Both men reached the majors in 1996, and were full-time players by 1998. Both men were primarily rightfielders. Both were big men with some agility, at least early on. Guerrero’s career finished in 2011, while Abreu stuck around a little longer, playing in the majors in 2012 and 2014.
We’ll start there:
Name
|
Years
|
Games
|
Plate Appearances
|
Vladimir Guerrero
|
1996-2011
|
2147
|
9059
|
Bobby Abreu
|
1996-2012, 2014
|
2425
|
10081
|
We have two players whose careers have a similar length. Abreu tacked on a couple years worth of plate appearances at the end, but they were both durable players in their prime. Abreu player 150+ games every year from 1998 through 2010, and Vlad was nearly as reliable.
Both men collected about 2500 hits. Looking at the breakdown of their hits gives us some separation:
Name
|
H
|
2B
|
3B
|
HR
|
Vladimir Guerrero
|
2590
|
477
|
46
|
449
|
Bobby Abreu
|
2470
|
574
|
59
|
288
|
Guerrero has a significantly advantage in homeruns…449 to 288. Abreu cuts into that advantage a little bit with one hundred more doubles and a few triples, but…a dinger is a dinger. Vlad hit many more dingers than Abreu. Bobby is going to have to catch up.
Vlad was a famous bad-ball hitter: he is in the small circle with Yogi Berra and perhaps Pablo Sandoval as one of the player who swung at a lot, and made good contact.

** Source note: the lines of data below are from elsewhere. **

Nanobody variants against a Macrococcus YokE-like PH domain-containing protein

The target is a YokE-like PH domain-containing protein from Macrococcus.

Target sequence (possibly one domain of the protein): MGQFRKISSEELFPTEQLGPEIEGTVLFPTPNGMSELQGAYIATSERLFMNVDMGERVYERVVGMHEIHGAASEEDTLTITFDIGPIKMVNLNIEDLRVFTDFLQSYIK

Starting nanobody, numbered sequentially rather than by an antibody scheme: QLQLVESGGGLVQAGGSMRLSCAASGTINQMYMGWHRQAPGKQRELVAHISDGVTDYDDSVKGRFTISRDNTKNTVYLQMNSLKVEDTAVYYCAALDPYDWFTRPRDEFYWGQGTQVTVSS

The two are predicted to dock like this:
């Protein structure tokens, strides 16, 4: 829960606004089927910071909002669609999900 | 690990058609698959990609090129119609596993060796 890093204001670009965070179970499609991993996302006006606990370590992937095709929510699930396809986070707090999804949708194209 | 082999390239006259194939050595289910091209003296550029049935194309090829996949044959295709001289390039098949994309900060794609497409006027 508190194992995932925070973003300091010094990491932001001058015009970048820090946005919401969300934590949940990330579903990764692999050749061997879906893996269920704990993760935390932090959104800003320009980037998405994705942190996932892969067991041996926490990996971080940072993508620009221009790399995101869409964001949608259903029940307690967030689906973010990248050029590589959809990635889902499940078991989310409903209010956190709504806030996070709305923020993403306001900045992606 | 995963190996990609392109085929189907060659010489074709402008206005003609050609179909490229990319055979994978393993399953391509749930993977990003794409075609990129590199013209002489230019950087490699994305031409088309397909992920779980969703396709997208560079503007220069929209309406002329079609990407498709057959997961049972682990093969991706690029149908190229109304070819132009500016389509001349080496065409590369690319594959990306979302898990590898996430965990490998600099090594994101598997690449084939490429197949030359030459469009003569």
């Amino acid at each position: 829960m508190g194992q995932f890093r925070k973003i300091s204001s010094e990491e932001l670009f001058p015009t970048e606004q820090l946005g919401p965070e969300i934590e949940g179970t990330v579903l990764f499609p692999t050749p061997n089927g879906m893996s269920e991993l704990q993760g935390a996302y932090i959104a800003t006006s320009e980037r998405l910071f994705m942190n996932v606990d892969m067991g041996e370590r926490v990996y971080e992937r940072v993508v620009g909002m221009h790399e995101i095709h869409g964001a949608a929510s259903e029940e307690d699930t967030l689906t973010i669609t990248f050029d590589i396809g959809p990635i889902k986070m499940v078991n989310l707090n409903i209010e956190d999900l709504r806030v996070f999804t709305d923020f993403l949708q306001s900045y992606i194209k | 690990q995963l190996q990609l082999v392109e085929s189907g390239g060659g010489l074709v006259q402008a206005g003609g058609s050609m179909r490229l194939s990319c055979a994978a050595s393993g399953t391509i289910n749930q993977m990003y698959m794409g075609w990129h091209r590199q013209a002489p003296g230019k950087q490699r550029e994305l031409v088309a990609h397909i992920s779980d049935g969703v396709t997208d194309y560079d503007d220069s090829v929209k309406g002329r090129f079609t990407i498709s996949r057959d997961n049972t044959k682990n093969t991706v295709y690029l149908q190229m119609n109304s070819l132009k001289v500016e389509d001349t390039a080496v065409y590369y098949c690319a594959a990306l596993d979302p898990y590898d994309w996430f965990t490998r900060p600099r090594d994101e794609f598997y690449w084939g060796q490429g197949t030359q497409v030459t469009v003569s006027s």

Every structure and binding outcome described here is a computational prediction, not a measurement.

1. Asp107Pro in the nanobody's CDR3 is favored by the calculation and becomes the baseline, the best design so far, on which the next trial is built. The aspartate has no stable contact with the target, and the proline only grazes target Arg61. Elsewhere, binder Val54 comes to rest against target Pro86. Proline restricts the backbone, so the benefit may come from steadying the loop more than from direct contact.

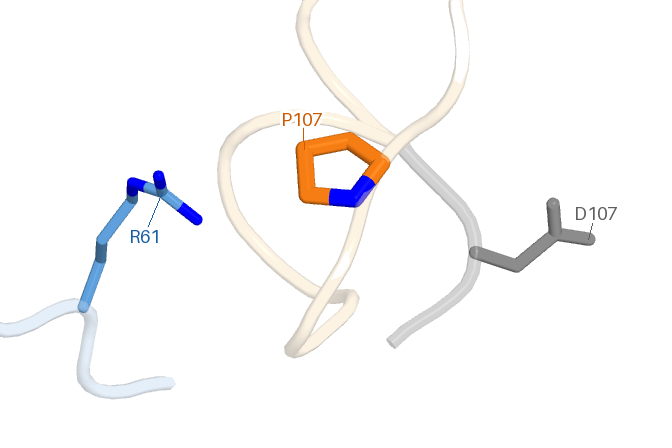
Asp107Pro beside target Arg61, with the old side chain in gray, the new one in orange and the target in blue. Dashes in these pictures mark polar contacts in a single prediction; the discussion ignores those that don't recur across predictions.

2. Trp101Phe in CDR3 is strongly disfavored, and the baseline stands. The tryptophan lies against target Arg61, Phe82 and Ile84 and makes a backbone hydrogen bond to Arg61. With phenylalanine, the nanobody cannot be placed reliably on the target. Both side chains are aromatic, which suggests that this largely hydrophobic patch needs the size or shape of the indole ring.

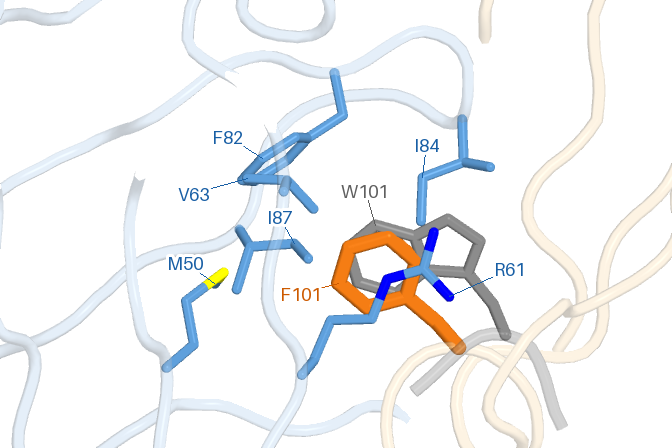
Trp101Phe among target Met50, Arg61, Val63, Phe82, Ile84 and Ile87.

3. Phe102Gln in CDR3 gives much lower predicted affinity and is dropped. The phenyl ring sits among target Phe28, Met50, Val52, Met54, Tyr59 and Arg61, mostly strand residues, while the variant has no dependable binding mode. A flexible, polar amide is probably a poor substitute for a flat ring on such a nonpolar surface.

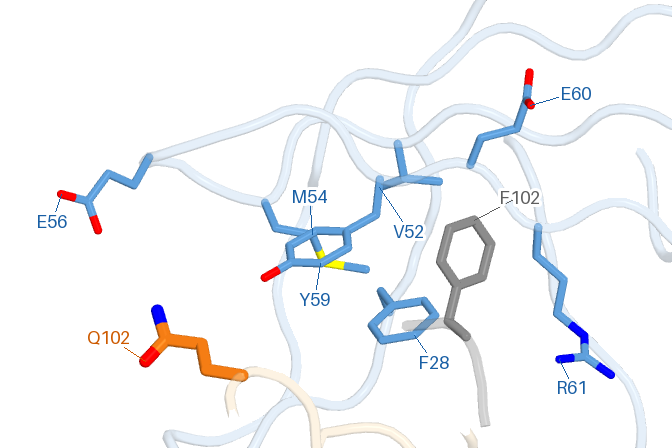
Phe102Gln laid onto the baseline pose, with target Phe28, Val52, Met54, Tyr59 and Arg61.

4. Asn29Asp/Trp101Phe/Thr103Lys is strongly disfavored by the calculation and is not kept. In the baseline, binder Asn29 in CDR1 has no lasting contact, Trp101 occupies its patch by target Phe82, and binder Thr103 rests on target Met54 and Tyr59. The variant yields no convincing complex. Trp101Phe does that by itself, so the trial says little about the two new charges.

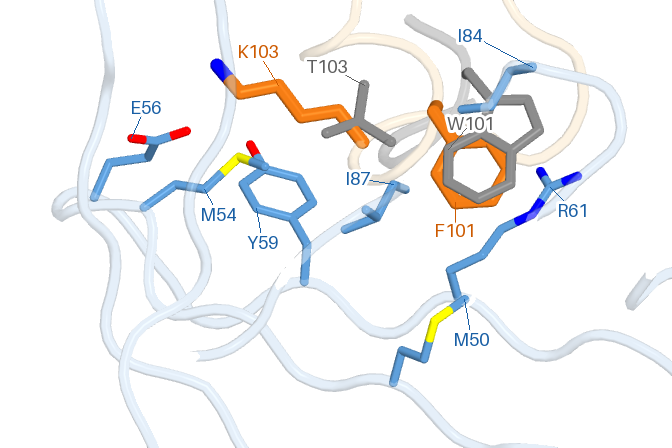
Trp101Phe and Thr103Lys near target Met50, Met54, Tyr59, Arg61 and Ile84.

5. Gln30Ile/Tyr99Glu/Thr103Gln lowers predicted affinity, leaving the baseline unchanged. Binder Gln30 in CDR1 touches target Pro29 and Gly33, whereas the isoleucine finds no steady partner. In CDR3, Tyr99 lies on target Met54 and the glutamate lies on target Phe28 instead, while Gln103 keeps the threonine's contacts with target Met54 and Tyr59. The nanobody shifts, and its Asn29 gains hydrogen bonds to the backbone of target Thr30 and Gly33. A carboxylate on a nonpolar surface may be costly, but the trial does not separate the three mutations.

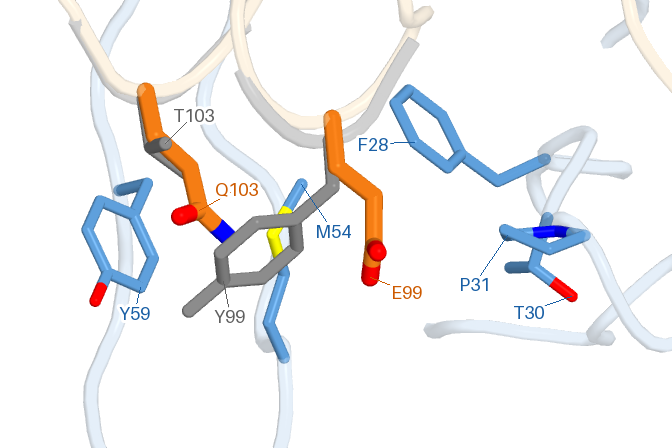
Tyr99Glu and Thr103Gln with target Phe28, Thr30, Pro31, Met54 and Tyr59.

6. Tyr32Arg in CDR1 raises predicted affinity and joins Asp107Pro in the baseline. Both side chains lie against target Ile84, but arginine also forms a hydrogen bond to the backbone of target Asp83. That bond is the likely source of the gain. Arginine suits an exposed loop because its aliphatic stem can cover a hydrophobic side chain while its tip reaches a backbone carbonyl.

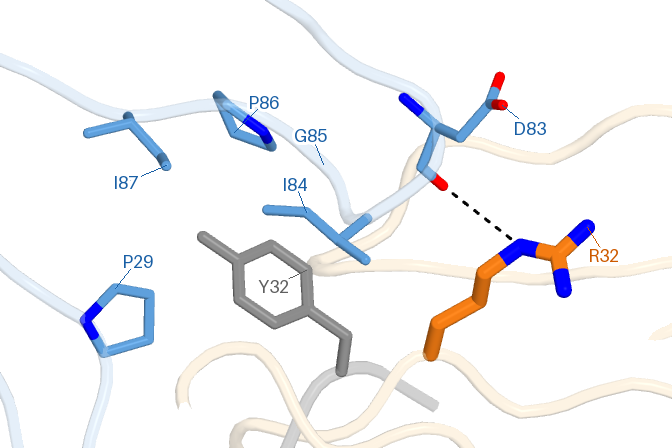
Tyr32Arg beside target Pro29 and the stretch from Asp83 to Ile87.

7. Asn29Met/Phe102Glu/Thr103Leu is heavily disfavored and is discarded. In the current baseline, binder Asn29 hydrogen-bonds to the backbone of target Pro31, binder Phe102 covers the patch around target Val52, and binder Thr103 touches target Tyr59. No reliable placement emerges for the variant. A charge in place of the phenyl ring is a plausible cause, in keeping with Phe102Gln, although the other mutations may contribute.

Because he could make contact, he didn’t walk too much.
And Abreu walked a LOT.
Name
|
Walks
|
IBB
|
Vladimir Guerrero
|
737
|
250
|
Bobby Abreu
|
1476
|
115
|
I included the count of intentional walks because it shows the distance between them in a brighter contrast. Guerrero collected 487 unintentional walks. Bobby Abreu nearly tripled that, tallying 1361 unintentional walks.
Abreu makes up some more ground on baserunning:
Name
|
SB
|
CS
|
SB%
|
FG BsR
|
Vladimir Guerrero
|
181
|
94
|
65.8%
|
-49.8
|
Bobby Abreu
|
400
|
128
|
75.7%
|
34.9
|
Vlad, who came a homerun of becoming baseball’s second 40-40 player in 2002, was decently fast in his younger days: he had long, strong legs and big hips, and he could accelerate quickly. He wasn’t a good baserunner, however: to get to forty stolen bases in 2002, he had to pace the league in caught-stealing, with twenty.
That ‘FG BsR’ is short-hand for FanGraphs’ Baserunning runs. They estimate that Guerrero lost his team some fifty runs on the basepaths, while Abreu netted about 35 runs. That seems right. Abreu didn’t seem fast, especially not late in his career, but he could catch a pitcher from time to time.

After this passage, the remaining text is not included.